» Instructions to follow
Could you retype the entries below exactly, omitting every picture?

--

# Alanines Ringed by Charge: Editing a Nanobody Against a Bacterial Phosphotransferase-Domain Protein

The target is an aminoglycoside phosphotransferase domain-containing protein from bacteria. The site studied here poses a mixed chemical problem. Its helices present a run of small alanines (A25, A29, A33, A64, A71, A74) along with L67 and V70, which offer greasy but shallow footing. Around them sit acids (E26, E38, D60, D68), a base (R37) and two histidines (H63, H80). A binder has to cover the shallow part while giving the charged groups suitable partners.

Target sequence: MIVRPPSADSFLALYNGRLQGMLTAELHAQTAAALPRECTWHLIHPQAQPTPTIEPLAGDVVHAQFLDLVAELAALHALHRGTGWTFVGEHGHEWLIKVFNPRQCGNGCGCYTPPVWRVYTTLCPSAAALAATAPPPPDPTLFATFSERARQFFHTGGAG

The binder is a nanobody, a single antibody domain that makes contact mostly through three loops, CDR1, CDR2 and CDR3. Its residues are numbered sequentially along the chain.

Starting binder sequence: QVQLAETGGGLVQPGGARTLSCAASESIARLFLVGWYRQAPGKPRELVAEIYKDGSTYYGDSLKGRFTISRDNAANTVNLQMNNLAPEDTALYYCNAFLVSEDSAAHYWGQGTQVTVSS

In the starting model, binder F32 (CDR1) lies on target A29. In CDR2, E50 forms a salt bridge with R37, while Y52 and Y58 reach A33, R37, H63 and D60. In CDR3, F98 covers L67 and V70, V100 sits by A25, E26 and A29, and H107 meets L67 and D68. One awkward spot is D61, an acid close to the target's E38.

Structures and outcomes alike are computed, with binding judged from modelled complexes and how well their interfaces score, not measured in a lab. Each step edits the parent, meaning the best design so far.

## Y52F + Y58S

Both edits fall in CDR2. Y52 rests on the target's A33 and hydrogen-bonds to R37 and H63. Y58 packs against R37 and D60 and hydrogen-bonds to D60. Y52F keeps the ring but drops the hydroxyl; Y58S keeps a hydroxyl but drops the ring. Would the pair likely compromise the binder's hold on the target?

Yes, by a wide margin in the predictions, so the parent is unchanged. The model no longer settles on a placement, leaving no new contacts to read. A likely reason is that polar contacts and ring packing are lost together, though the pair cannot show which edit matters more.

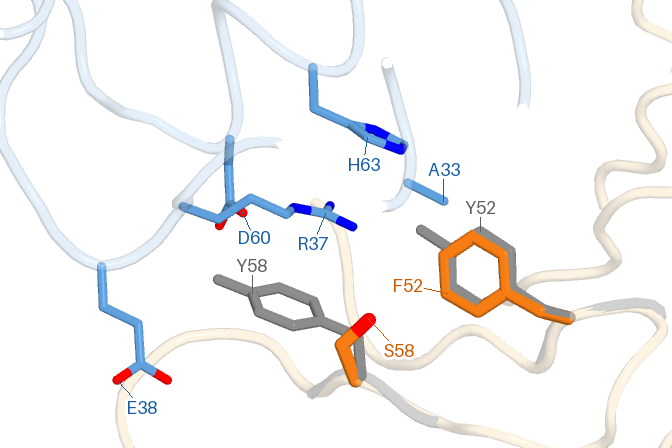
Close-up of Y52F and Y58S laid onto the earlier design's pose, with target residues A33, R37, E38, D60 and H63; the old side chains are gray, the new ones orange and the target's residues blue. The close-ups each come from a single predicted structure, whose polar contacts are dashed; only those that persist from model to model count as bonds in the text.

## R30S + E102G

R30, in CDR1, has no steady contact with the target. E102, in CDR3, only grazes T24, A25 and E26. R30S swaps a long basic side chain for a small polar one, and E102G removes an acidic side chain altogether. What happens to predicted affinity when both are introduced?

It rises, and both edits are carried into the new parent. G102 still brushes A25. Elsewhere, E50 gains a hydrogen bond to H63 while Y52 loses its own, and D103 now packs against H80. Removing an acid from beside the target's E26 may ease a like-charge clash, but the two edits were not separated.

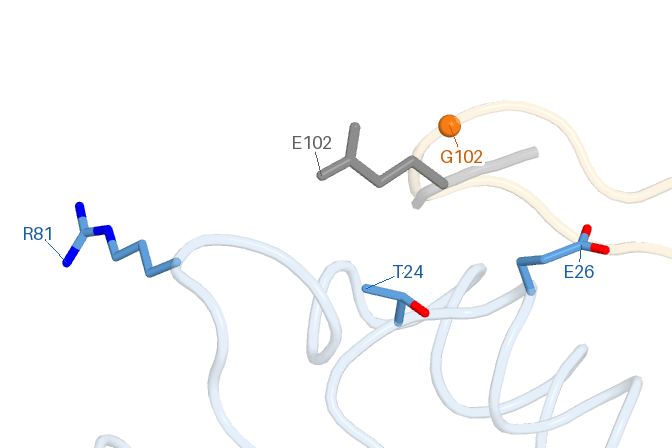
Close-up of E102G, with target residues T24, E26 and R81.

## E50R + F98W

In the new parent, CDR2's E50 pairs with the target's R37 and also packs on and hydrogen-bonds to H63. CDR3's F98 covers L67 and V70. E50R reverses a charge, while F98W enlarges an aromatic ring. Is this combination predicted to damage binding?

--

» Task output
# Alanines Ringed by Charge: Editing a Nanobody Against a Bacterial Phosphotransferase-Domain Protein

The target is an aminoglycoside phosphotransferase domain-containing protein from bacteria. The site studied here poses a mixed chemical problem. Its helices present a run of small alanines (A25, A29, A33, A64, A71, A74) along with L67 and V70, which offer greasy but shallow footing. Around them sit acids (E26, E38, D60, D68), a base (R37) and two histidines (H63, H80). A binder has to cover the shallow part while giving the charged groups suitable partners.

Target sequence: MIVRPPSADSFLALYNGRLQGMLTAELHAQTAAALPRECTWHLIHPQAQPTPTIEPLAGDVVHAQFLDLVAELAALHALHRGTGWTFVGEHGHEWLIKVFNPRQCGNGCGCYTPPVWRVYTTLCPSAAALAATAPPPPDPTLFATFSERARQFFHTGGAG

The binder is a nanobody, a single antibody domain that makes contact mostly through three loops, CDR1, CDR2 and CDR3. Its residues are numbered sequentially along the chain.

Starting binder sequence: QVQLAETGGGLVQPGGARTLSCAASESIARLFLVGWYRQAPGKPRELVAEIYKDGSTYYGDSLKGRFTISRDNAANTVNLQMNNLAPEDTALYYCNAFLVSEDSAAHYWGQGTQVTVSS

In the starting model, binder F32 (CDR1) lies on target A29. In CDR2, E50 forms a salt bridge with R37, while Y52 and Y58 reach A33, R37, H63 and D60. In CDR3, F98 covers L67 and V70, V100 sits by A25, E26 and A29, and H107 meets L67 and D68. One awkward spot is D61, an acid close to the target's E38.

Structures and outcomes alike are computed, with binding judged from modelled complexes and how well their interfaces score, not measured in a lab. Each step edits the parent, meaning the best design so far.

## Y52F + Y58S

Both edits fall in CDR2. Y52 rests on the target's A33 and hydrogen-bonds to R37 and H63. Y58 packs against R37 and D60 and hydrogen-bonds to D60. Y52F keeps the ring but drops the hydroxyl; Y58S keeps a hydroxyl but drops the ring. Would the pair likely compromise the binder's hold on the target?

Yes, by a wide margin in the predictions, so the parent is unchanged. The model no longer settles on a placement, leaving no new contacts to read. A likely reason is that polar contacts and ring packing are lost together, though the pair cannot show which edit matters more.

Close-up of Y52F and Y58S laid onto the earlier design's pose, with target residues A33, R37, E38, D60 and H63; the old side chains are gray, the new ones orange and the target's residues blue. The close-ups each come from a single predicted structure, whose polar contacts are dashed; only those that persist from model to model count as bonds in the text.

## R30S + E102G

R30, in CDR1, has no steady contact with the target. E102, in CDR3, only grazes T24, A25 and E26. R30S swaps a long basic side chain for a small polar one, and E102G removes an acidic side chain altogether. What happens to predicted affinity when both are introduced?

It rises, and both edits are carried into the new parent. G102 still brushes A25. Elsewhere, E50 gains a hydrogen bond to H63 while Y52 loses its own, and D103 now packs against H80. Removing an acid from beside the target's E26 may ease a like-charge clash, but the two edits were not separated.

Close-up of E102G, with target residues T24, E26 and R81.

## E50R + F98W

In the new parent, CDR2's E50 pairs with the target's R37 and also packs on and hydrogen-bonds to H63. CDR3's F98 covers L67 and V70. E50R reverses a charge, while F98W enlarges an aromatic ring. Is this combination predicted to damage binding?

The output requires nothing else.